Why have credits been reduced in Nicaragua?

credit loan

There are two reasons why this has happened: one of them is that in the midst of an economic recession (times when the economy gets smaller) it is more difficult to find people with payment capacity and subject to credit; and the second reason is that people who would qualify for loan approval may be reluctant to borrow due to “the uncertainty that the country is experiencing and the increases in active interest rates that have occurred in response to that greater uncertainty,” he explains. November 2019 Business Report of the Nicaraguan Foundation for Economic and Social Development (FUNIDES).

 

Not all credits have behaved the same

credit

Although in general the loan portfolio has been reduced, if the type of credit is analyzed, the magnitude of the fall has been according to the type of credit, the most affected being the vehicle credit, with a reduction of 34% until last September.

The second one that has shrunk the most is personal credit (-29%), followed by commercial loans (-25%) and credit cards (-15%). The type of credit that has fallen the least is the mortgage (-9%).

In the case of loans for the productive sector, the reduction has been stronger: until September, loans for the industrial area fell 34%, while livestock loans contracted 28% and those destined for agriculture fell 23%.

 

And this will change?

credit problem

Although there are positive aspects such as three consecutive months of increase in deposits – which are the ones that feed the loans granted by banks -, financial institutions still have challenges to address before opening the credit tap further.

The main challenge could be the quality of the current credit portfolio: the FUNIDES report that the portfolio at risk continues to increase.
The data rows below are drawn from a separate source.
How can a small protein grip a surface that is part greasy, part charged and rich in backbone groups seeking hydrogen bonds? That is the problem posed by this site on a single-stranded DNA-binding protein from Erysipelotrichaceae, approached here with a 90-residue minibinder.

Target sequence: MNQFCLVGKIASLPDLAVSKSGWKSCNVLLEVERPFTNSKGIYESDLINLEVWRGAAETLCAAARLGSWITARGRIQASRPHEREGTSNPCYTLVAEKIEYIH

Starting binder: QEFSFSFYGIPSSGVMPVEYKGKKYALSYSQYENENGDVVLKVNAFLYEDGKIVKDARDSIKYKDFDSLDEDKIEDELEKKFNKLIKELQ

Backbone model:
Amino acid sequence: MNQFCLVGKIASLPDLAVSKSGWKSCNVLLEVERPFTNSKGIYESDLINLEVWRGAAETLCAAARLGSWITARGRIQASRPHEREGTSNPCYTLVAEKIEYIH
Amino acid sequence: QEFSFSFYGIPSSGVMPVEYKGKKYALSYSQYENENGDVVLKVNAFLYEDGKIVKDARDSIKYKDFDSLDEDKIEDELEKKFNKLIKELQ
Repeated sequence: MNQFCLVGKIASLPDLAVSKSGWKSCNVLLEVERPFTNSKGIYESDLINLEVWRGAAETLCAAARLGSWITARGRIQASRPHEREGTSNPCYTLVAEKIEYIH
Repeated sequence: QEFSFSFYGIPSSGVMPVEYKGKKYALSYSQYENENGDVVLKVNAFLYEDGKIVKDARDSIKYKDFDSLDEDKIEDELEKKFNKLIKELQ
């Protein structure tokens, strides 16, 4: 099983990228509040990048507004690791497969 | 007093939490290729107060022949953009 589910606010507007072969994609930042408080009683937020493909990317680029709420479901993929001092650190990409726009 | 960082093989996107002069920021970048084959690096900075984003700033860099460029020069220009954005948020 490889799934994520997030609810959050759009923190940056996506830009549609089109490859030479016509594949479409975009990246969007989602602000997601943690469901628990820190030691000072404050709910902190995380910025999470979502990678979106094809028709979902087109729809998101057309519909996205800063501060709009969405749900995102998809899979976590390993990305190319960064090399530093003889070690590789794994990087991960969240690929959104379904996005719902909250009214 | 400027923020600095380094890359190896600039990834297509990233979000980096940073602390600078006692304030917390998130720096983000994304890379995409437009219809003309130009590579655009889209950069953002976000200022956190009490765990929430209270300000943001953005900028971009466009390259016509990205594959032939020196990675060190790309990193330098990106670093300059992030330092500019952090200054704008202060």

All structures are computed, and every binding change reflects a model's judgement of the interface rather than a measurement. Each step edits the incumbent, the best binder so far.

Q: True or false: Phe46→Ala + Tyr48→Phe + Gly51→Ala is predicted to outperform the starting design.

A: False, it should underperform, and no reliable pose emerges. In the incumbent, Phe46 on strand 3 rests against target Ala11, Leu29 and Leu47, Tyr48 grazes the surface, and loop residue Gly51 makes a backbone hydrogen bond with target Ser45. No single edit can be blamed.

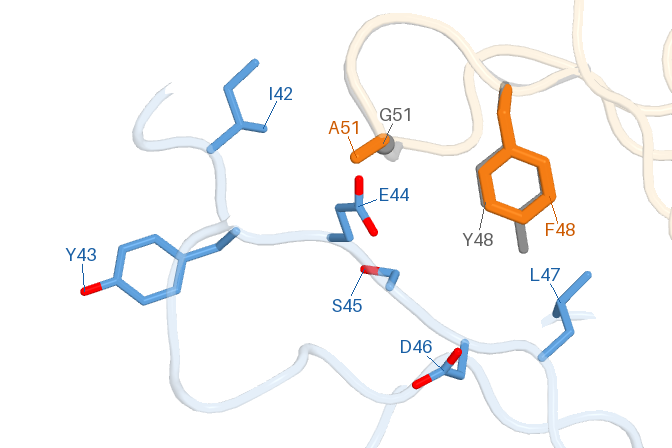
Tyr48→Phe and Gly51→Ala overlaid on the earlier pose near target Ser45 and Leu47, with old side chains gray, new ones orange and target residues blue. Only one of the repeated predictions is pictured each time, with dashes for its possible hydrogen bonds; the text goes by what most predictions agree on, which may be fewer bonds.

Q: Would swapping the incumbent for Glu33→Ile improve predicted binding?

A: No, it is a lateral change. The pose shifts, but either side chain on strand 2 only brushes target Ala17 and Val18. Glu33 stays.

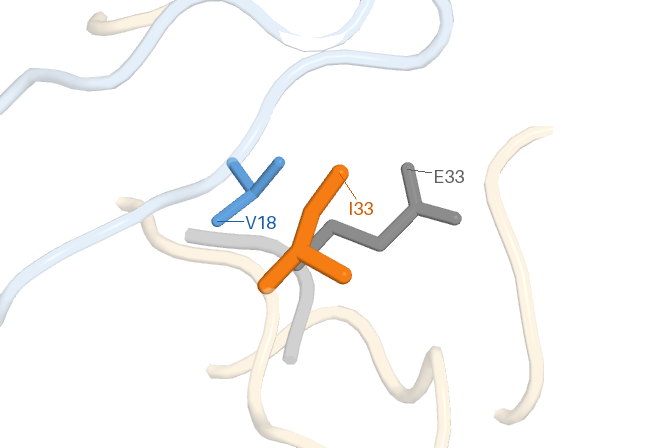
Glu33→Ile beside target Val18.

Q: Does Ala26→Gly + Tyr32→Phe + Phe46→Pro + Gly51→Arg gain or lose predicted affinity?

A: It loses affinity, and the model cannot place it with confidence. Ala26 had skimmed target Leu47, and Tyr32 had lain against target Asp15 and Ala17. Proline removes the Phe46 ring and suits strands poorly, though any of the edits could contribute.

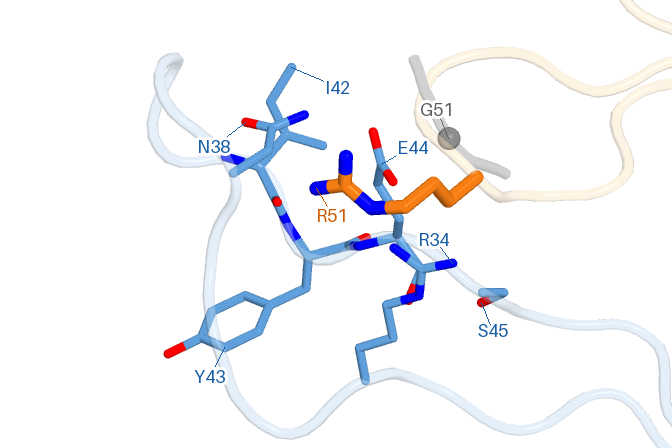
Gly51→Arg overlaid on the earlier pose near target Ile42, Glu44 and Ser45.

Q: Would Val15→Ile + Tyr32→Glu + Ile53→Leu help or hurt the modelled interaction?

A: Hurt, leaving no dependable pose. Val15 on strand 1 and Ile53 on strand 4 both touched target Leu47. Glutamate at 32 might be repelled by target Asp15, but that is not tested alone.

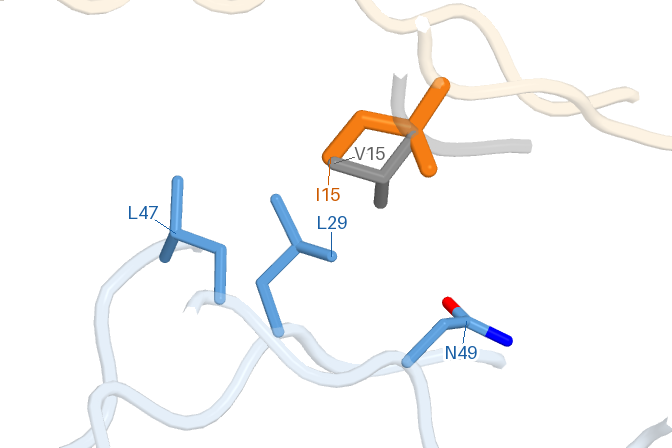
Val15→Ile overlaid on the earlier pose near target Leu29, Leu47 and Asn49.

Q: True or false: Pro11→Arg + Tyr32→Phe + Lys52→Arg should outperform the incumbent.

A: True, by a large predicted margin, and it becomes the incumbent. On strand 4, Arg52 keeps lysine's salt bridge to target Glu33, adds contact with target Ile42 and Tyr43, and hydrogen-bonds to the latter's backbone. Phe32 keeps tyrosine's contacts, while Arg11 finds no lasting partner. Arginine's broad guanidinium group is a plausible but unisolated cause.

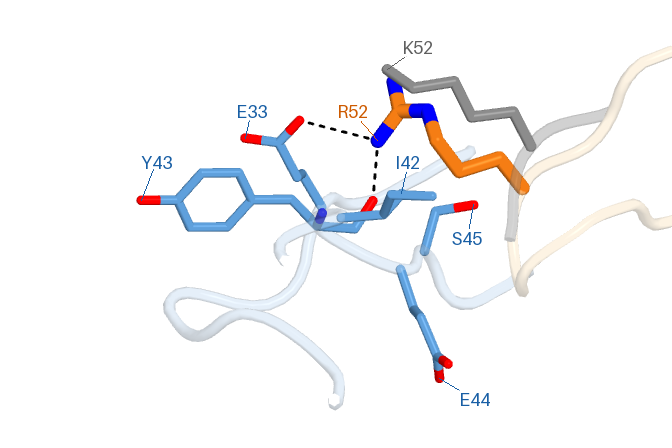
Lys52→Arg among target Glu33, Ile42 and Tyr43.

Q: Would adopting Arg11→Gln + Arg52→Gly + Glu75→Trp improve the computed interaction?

To give you an idea: between January 2017 and April 2018, the portion of loans at risk mounted to 2.7%, a figure that has risen to 11.2%.

The increase has been mainly driven by the restructuring of loans, which is, people who, due to a decrease in their ability to pay, have had to modify the signed contracts to reduce fees and extend terms, so that they can make payments.

As long as this persists, the placement of credits will hardly be reactivated as many sectors expect. The closing figures for 2019 will have to be followed up for clarity.